Auch das Ministerium steht in der Kritik
Interessant ist auch: Selbst das Verkehrsministerium, so Piechotta, duckt sich weg und lässt zu, dass die Gewinne aus dem Ticketvertrieb schön bei DB Fernverkehr bleiben. Da kann man schon den Eindruck gewinnen, dass es bei der Bahn nicht immer gerecht zugeht, wenn es um Kosten und Gewinne auf der Schiene geht. Es menschelt halt auch in Großkonzernen.
Bahn plant Verbesserungen – aber wo bleiben die Ergebnisse?

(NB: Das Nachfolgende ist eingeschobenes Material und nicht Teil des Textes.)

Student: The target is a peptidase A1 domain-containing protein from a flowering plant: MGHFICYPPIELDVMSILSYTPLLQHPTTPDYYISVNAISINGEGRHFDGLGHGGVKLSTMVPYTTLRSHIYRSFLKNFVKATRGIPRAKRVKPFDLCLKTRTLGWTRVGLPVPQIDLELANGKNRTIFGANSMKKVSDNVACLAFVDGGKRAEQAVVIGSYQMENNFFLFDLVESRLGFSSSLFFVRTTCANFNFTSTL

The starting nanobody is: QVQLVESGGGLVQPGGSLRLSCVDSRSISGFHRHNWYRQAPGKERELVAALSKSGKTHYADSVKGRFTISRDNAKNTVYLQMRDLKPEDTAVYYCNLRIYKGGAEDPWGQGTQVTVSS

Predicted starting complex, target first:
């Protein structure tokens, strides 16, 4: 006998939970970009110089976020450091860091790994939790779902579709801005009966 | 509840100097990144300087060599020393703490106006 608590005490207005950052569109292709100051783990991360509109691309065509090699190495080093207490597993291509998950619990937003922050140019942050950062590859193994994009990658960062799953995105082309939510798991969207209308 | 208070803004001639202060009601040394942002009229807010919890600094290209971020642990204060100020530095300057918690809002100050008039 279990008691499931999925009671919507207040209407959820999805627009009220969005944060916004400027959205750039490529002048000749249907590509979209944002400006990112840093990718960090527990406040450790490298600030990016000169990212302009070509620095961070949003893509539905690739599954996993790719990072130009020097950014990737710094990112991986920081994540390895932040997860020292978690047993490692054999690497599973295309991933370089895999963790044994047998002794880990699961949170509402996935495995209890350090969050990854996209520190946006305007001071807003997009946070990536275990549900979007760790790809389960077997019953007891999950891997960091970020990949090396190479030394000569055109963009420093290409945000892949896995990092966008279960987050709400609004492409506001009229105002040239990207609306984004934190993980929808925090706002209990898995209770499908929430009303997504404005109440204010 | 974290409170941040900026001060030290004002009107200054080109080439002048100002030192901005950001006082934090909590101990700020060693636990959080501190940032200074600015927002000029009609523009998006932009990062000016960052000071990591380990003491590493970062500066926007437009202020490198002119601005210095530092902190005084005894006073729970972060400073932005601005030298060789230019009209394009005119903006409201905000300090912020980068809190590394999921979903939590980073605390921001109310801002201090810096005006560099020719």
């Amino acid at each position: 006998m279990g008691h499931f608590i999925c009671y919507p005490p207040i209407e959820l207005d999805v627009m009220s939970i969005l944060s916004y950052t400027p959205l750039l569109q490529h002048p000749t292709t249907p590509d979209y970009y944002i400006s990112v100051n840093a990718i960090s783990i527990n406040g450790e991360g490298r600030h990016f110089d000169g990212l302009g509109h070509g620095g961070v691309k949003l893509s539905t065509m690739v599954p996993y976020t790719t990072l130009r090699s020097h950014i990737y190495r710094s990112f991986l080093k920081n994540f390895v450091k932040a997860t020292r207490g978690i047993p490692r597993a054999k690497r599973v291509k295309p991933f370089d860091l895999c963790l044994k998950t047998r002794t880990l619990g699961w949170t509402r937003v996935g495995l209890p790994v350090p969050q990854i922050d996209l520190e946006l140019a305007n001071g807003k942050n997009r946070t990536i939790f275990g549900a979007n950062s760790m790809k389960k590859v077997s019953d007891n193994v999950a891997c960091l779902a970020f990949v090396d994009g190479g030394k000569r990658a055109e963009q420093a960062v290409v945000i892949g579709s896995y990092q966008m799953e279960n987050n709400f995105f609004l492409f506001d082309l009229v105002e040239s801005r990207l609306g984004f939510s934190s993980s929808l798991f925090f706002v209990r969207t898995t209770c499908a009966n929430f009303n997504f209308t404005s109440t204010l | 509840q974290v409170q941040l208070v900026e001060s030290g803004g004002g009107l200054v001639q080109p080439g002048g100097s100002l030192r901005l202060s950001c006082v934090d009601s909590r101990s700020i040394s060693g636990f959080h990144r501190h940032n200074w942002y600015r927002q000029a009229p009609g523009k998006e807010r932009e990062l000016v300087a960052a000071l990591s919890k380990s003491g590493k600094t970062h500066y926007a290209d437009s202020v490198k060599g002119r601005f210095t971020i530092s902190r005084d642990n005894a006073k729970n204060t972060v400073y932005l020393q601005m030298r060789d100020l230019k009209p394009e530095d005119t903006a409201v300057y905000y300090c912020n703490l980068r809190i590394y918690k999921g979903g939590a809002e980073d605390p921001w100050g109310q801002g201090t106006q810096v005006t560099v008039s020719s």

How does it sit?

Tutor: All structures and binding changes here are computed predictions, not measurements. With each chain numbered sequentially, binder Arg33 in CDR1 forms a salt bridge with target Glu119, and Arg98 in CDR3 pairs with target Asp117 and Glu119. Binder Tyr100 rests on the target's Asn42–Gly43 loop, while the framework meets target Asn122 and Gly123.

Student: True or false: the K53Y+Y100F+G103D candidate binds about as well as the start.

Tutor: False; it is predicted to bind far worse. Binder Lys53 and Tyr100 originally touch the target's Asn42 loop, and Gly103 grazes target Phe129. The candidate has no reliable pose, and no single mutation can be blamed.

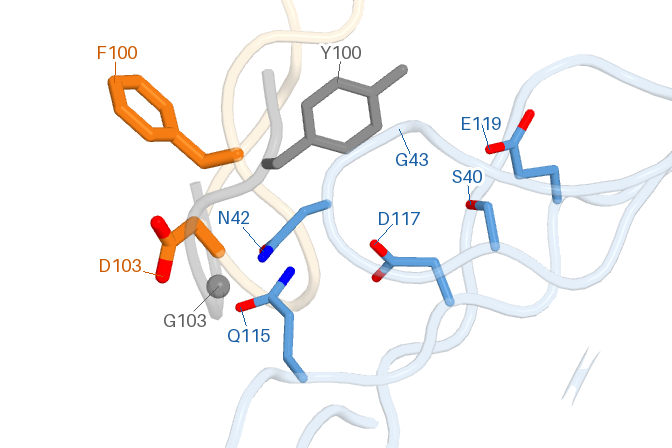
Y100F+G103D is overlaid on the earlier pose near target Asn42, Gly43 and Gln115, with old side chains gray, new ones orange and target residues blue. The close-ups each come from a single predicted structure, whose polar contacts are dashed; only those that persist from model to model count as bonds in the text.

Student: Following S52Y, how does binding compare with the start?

Noch so ein Punkt, der mir auffiel: Die Bahn kündigt an, die Kommunikation mit den Fahrgästen weiter zu verbessern. Bis Ende des Jahres wolle man in über 90 Prozent der Fälle frühzeitig über Haltausfälle informieren.
Was das im Alltag bringt, bleibt abzuwarten.
Aktuelle Zahlen, wie schlecht es derzeit läuft, rückt das Ministerium jedenfalls nicht raus. Ach ja: Einen KI-Chat zur Hilfe auf der Homepage soll es auch bald geben.
Man darf gespannt sein, wie menschlich sich das dann anfühlt.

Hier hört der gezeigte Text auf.